Peninjauan ini dilakukan untuk mengevaluasi penyebab banjir dan mencari solusi agar bencana serupa tidak terjadi di masa mendatang.
H Yamani mengatakan banjir yang melanda kawasan ini menjadi perhatian serius bagi pemerintah daerah. Ia berkomitmen untuk mencari solusi jangka panjang agar Kota Rantau dan Kabupaten Tapin terbebas dari bencana banjir.
“Banjir sangat merugikan masyarakat, aktivitas terganggu, pedagang tidak bisa berjualan, dan hampir semua sektor terdampak. Ini harus menjadi bahan evaluasi bersama,” ujarnya.
Drainase Akan Diperlebar, Masyarakat Diharap Berperan Aktif
Salah satu upaya yang akan dilakukan Pemkab Tapin adalah pelebaran drainase. Jika sebelumnya drainase hanya memiliki lebar 30-50 cm, ke depan akan diperluas agar aliran air dari hulu ke hilir lebih lancar.
H Yamani juga mengingatkan peran serta masyarakat sangat penting dalam upaya pencegahan banjir, khususnya kesadaran untuk menjaga kebersihan lingkungan dan tidak membuang sampah ke sungai atau drainase.
“Kami akan memperlebar drainase agar aliran air lebih lancar. Namun, masyarakat juga harus berperan aktif, salah satunya dengan tidak membuang sampah sembarangan,” imbuhnya.
Penanganan Darurat: Perbaikan Drainase dan Dapur Umum
Selagi menyiapkan solusi jangka panjang, Pemkab Tapin saat ini fokus pada penanganan darurat.

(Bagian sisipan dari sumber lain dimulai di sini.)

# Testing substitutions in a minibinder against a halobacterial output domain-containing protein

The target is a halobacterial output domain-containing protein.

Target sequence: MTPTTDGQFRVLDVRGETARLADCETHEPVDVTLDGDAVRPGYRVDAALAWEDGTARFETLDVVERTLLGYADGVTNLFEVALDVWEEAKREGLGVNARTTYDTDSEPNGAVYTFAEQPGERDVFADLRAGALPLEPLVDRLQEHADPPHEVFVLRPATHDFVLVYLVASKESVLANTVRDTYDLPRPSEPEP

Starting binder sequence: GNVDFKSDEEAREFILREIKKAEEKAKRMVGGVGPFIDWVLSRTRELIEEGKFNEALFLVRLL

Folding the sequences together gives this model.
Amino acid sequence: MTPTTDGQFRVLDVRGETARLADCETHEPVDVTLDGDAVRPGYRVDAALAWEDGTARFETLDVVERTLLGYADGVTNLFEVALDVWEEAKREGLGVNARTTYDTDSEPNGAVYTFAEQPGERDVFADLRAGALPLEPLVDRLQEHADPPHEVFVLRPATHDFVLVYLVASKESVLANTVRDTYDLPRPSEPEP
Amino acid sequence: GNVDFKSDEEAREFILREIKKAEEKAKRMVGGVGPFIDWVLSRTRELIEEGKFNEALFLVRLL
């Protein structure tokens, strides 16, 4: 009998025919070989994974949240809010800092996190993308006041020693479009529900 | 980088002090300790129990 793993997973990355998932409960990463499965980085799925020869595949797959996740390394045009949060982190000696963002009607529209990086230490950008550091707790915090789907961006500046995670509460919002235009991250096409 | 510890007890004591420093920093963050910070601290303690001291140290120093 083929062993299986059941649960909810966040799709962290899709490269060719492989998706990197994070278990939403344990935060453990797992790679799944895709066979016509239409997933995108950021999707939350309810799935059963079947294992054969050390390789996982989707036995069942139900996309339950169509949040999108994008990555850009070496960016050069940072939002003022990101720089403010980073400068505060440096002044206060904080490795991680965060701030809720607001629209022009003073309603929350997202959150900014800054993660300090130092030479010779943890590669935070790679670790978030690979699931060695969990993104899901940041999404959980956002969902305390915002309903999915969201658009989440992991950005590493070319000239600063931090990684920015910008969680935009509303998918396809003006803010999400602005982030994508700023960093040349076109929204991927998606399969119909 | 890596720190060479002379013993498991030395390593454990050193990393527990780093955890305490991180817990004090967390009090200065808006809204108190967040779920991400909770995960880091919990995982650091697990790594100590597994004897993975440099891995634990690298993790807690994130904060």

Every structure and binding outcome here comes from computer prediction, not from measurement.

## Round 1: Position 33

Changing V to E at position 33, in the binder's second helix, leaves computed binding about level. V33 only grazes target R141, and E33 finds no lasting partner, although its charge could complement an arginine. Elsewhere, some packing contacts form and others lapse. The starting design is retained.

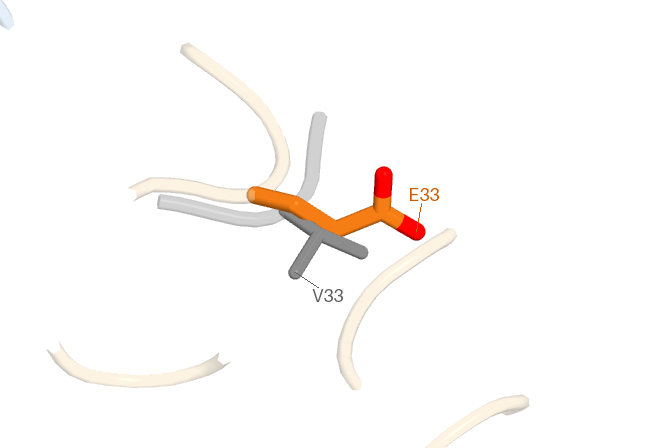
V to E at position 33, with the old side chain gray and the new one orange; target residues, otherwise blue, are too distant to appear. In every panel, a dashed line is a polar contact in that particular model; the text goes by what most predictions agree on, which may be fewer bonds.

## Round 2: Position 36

Pemerintah telah melakukan perbaikan pada titik-titik yang menjadi penyebab tersumbatnya aliran air. Dapur umum juga telah didirikan di beberapa lokasi untuk memenuhi kebutuhan konsumsi warga terdampak.
“Saat ini kami melakukan tindakan cepat, mulai dari memperbaiki drainase yang tersumbat hingga menyediakan dapur umum bagi masyarakat terdampak,” jelasnya.
Jika banjir terus berlanjut dan semakin memburuk, H Yamani mengaku telah menyiapkan langkah antisipasi. Pendopo dan Kantor Bupati akan difungsikan sebagai tempat pengungsian bagi warga yang membutuhkan.
Dengan kerja sama antara pemerintah dan masyarakat, diharapkan bencana banjir dapat diatasi dan tidak lagi mengganggu kehidupan warga Kabupaten Tapin.